**** MATERIAL TO PROCESS ****

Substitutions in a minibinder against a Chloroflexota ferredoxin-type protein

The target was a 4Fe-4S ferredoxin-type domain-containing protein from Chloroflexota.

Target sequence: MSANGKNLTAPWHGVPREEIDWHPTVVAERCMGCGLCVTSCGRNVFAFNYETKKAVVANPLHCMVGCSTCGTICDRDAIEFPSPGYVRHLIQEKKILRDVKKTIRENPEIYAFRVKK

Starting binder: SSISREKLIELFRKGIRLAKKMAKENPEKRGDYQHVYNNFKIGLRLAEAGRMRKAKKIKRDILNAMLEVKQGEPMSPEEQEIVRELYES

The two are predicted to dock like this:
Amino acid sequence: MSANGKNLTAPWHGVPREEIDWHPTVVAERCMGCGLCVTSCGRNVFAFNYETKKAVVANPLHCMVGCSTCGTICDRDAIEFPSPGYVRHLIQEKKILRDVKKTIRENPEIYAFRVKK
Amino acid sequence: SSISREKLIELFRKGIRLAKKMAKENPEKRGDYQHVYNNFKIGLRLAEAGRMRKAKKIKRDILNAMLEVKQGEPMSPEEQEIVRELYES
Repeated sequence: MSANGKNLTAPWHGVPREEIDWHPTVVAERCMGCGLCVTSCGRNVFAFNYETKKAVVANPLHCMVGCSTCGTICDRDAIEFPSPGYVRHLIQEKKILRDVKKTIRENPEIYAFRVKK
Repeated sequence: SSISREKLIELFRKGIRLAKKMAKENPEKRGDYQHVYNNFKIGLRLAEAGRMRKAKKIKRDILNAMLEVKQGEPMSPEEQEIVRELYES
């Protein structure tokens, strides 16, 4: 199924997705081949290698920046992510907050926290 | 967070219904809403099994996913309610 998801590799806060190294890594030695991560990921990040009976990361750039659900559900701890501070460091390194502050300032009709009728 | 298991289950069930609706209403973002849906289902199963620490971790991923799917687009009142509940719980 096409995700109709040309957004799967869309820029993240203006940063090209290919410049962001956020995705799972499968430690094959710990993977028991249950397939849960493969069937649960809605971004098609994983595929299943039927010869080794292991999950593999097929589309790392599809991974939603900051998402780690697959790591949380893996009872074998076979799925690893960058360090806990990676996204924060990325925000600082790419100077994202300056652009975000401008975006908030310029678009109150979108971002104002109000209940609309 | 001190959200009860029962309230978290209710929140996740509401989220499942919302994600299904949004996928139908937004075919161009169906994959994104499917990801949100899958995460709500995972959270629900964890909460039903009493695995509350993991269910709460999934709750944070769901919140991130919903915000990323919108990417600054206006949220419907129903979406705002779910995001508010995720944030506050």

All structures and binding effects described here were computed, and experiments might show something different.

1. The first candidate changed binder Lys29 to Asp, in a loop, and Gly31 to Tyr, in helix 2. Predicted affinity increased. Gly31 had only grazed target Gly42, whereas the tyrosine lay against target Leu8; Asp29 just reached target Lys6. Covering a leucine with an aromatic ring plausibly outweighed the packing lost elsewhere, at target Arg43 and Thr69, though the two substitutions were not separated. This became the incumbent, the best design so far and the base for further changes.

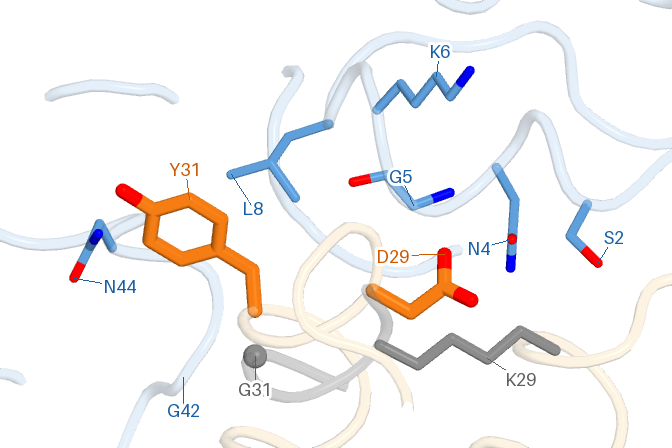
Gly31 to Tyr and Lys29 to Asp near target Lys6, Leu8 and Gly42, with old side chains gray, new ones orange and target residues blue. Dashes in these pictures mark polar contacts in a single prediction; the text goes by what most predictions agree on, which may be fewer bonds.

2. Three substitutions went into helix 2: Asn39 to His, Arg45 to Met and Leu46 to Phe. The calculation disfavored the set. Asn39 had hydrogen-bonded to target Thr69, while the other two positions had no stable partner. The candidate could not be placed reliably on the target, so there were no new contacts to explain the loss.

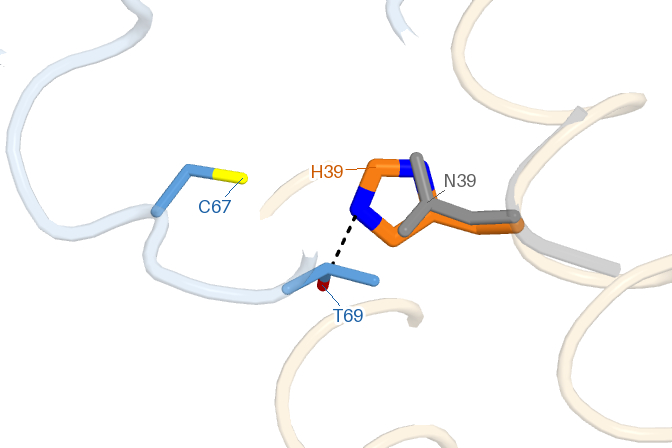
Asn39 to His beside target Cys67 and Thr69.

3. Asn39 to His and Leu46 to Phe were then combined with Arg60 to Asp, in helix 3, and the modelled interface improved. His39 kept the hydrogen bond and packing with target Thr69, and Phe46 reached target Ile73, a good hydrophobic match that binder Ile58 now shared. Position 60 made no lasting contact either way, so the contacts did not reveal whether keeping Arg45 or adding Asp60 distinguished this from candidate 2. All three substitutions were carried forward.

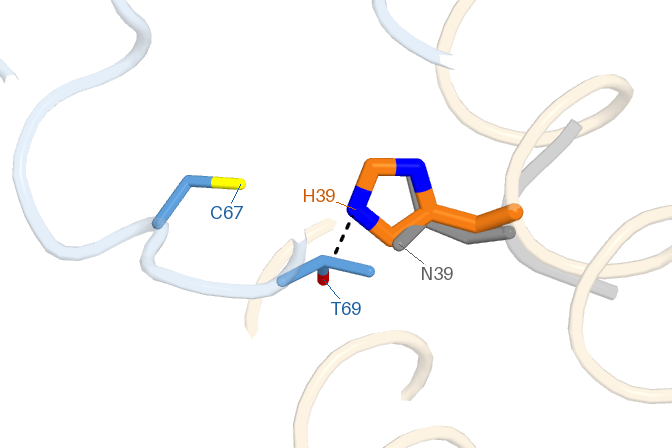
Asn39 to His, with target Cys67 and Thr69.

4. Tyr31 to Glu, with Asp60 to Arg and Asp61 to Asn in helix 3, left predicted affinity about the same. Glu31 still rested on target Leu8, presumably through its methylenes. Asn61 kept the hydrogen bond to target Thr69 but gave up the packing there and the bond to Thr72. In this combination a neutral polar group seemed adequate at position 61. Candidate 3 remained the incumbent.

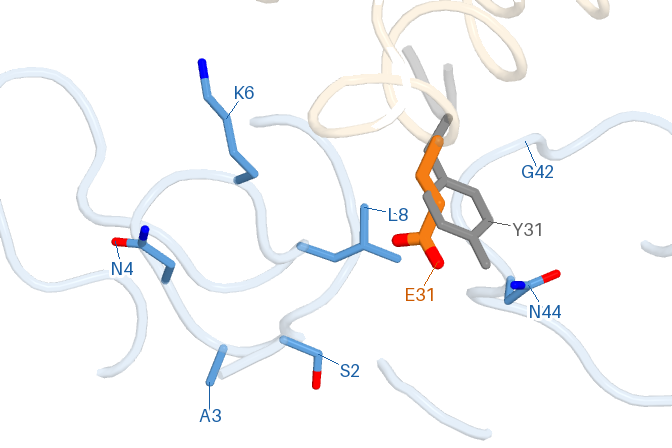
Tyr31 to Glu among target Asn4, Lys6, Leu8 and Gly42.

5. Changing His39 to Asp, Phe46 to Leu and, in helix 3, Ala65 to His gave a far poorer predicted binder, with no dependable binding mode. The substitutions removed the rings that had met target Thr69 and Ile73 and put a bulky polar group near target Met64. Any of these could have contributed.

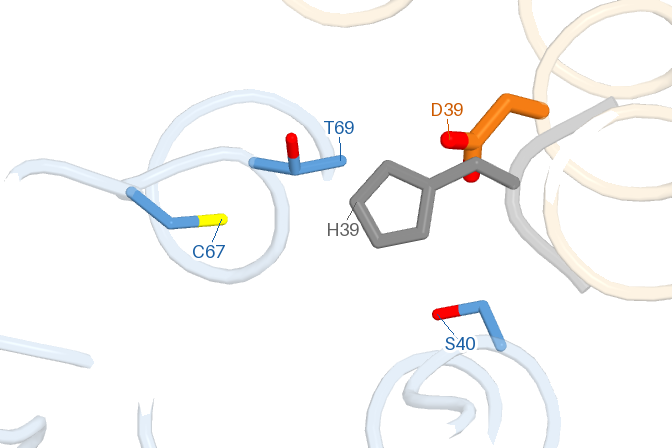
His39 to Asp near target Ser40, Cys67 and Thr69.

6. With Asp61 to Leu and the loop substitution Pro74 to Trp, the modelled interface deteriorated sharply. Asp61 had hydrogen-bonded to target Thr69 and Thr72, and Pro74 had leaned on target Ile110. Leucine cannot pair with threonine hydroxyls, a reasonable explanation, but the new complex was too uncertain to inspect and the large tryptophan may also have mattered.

****

TASK BRIEF:
For the listing above, how many lines contain the word "ferredoxin"? Respond with nothing but the number.

TASK OUTPUT:
2